Cara kerja perjudian online di atas bisa tingkat kemalasan seseorang. Kemampuan kognitif otak generasi milenial yang seharusnya digunakan untuk menghasilkan ide-ide dan inovasi baru pun akan terhenti. Apabila ada suatu permasalahan yang berat atau membutuhkan pemikiran untuk mengambil keputusan, ia tidak akan bisa melakukannya dengan optimal. Bahkan ketika sedang tidak bermain, ia akan terus-menerus memikirkan tentang judi.

Dengan kata lain, game perjudian menghalangi potensi dan kemampuan-kemampuan terbaik generasi muda untuk bisa berkembang. Sebab dengan waktu yang ada, ia sebenarnya bisa belajar hal-hal baru lain untuk meningkatkan skill personalnya dan berperan dalam kemajuan. Dalam jangka panjang, hal ini tentu sangat merugikan bagi dirinya sendiri, lingkungan, serta negara.
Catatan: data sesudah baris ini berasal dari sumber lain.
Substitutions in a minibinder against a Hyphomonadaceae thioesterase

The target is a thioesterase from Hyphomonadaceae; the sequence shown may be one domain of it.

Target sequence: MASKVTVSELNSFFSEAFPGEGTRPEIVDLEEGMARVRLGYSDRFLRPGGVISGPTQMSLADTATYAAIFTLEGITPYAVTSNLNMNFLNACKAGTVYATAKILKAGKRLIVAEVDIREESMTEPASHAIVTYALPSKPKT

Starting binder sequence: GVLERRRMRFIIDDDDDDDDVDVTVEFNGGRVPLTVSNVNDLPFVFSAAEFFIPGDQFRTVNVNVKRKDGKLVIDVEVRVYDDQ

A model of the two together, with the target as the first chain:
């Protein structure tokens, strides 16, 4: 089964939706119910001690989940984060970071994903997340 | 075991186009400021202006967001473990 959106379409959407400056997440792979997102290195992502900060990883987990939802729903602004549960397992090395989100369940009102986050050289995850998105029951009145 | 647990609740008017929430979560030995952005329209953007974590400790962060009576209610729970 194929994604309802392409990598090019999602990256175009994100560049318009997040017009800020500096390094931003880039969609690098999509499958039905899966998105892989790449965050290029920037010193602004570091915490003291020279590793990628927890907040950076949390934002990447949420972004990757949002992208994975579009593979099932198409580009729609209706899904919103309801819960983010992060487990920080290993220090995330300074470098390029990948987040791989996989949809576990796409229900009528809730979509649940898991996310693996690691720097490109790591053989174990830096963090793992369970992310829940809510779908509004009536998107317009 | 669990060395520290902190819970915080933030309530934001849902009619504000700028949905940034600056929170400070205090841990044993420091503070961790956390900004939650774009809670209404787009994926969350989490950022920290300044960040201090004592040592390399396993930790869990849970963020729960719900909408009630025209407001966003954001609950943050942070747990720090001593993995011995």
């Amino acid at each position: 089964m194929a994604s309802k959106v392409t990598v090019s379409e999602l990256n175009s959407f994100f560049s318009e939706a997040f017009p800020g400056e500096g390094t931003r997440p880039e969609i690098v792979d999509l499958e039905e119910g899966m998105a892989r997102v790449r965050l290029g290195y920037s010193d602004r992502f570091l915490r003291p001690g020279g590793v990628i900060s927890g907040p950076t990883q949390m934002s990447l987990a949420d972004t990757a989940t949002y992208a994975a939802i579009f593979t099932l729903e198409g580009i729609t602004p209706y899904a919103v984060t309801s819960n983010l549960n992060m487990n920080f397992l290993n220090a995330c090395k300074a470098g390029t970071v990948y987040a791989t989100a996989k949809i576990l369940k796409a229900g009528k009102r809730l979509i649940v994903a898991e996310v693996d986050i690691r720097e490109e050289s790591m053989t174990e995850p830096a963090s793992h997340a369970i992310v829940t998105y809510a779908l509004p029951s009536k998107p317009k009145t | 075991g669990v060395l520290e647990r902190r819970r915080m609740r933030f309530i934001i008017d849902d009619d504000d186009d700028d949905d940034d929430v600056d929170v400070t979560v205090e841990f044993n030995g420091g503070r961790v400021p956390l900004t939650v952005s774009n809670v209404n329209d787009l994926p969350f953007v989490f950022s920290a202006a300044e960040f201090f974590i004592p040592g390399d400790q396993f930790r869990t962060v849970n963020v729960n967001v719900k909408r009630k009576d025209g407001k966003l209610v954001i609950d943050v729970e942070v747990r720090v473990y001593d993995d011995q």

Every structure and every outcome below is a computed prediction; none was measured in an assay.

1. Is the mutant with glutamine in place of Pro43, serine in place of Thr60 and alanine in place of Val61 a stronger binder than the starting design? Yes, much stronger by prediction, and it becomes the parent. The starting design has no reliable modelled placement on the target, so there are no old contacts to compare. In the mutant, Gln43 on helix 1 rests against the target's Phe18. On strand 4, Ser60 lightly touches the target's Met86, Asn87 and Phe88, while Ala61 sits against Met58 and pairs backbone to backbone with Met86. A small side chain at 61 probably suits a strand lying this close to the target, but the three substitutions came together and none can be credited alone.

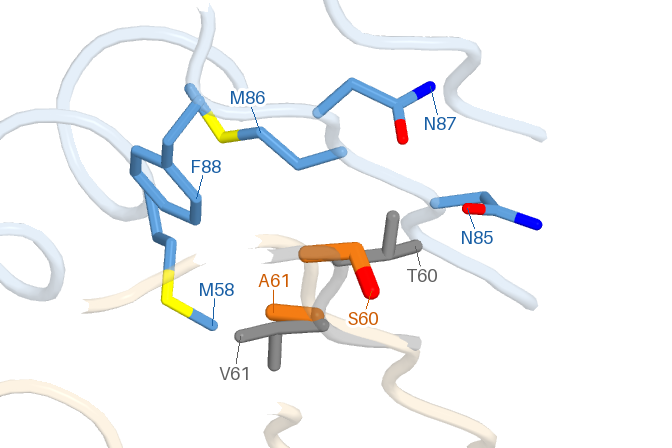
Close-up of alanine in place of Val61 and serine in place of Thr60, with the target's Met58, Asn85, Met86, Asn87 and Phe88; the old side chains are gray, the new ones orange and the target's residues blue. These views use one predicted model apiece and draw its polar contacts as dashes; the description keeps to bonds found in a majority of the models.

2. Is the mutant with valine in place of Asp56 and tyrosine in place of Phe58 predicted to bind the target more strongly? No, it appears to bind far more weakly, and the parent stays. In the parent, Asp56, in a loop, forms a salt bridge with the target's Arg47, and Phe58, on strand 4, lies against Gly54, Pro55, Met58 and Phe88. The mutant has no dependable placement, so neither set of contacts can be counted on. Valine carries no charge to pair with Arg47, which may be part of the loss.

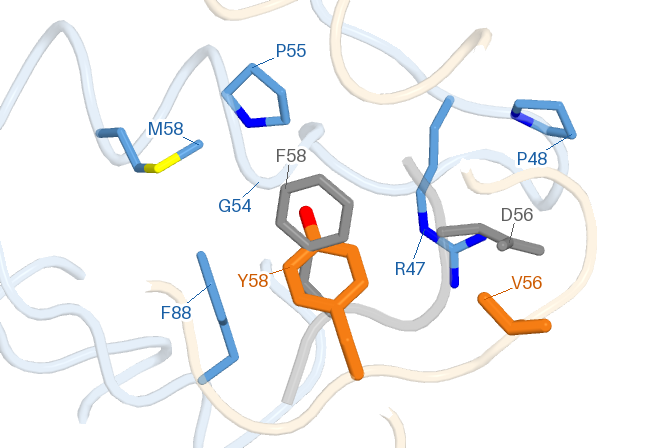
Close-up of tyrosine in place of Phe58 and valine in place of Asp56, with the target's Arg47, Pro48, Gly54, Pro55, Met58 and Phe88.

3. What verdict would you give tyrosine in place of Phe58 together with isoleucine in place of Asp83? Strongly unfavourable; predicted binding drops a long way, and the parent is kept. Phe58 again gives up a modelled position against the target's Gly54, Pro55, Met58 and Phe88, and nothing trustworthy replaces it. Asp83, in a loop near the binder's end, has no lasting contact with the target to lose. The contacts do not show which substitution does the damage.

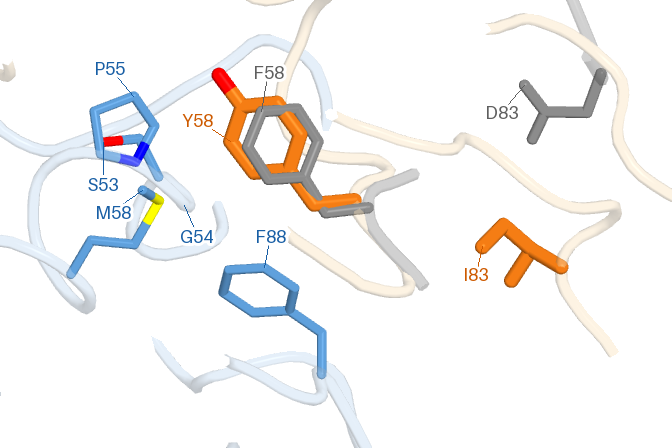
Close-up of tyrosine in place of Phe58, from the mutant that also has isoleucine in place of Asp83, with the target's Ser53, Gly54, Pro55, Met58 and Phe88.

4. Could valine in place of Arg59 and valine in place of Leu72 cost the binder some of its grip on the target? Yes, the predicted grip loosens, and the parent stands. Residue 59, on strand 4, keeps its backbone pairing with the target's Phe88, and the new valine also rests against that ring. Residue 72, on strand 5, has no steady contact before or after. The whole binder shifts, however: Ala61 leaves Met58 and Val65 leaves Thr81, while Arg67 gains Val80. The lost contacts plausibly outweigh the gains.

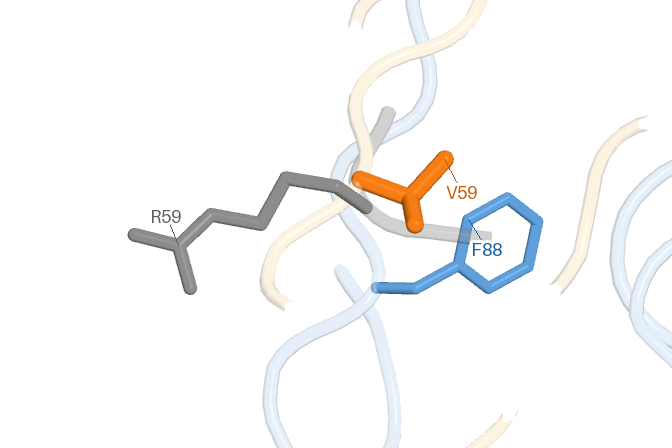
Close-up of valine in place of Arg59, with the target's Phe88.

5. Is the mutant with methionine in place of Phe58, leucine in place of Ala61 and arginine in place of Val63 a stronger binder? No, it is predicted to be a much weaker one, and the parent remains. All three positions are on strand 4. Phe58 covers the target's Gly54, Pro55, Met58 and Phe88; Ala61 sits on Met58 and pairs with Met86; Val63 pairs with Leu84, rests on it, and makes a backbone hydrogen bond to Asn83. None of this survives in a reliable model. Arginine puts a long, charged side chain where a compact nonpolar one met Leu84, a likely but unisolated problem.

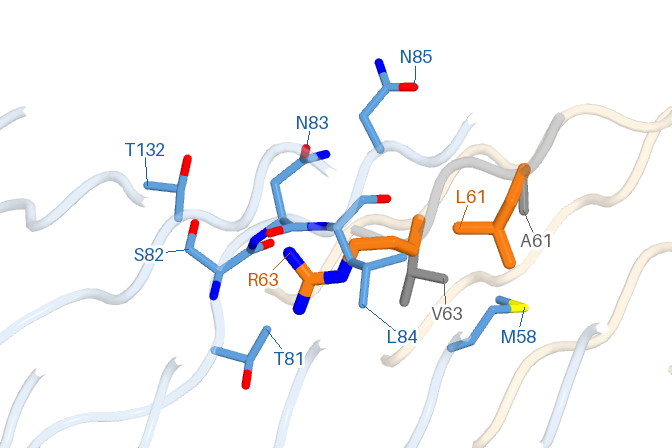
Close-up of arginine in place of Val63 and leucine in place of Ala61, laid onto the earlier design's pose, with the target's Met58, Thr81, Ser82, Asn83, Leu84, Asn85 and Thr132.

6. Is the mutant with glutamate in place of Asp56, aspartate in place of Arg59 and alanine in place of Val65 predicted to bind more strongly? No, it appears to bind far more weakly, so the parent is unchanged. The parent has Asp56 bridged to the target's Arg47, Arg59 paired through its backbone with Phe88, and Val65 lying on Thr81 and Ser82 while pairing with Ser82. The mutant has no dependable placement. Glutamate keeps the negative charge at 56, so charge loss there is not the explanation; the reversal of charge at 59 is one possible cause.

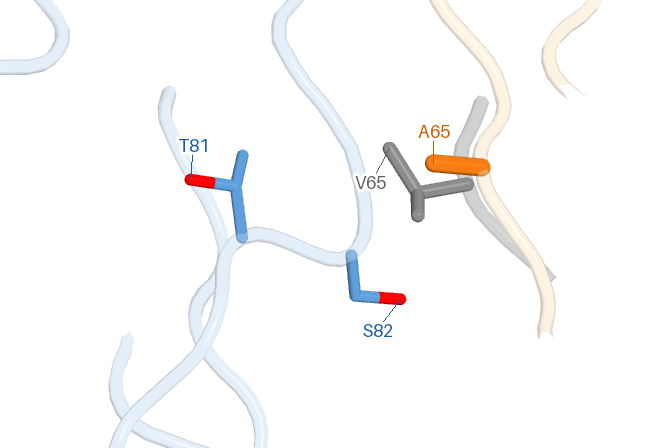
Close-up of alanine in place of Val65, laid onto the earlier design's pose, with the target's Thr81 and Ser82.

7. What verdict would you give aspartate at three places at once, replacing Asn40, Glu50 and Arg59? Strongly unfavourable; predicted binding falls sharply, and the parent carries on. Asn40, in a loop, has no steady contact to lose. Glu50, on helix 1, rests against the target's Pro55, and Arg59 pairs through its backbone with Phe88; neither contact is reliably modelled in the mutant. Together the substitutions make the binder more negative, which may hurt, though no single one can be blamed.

Judi Mengakibatkan Manajemen Finansial Berantakan

Sebagai pemuda, seseorang seharusnya sudah mulai menata finansialnya sendiri untuk masa depan yang baik. Namun dengan melakukan judi online, hal tersebut takkan bisa terjadi. Sebaliknya, ia justru bisa terlilit hutang. Hal ini diperparah ketika ia belum bekerja dan menghasilkan pendapatan sendiri. Sebab yang seringkali terjadi, uang yang diinvestasikan di perjudian tidak kembali dalam jumlah yang lebih besar.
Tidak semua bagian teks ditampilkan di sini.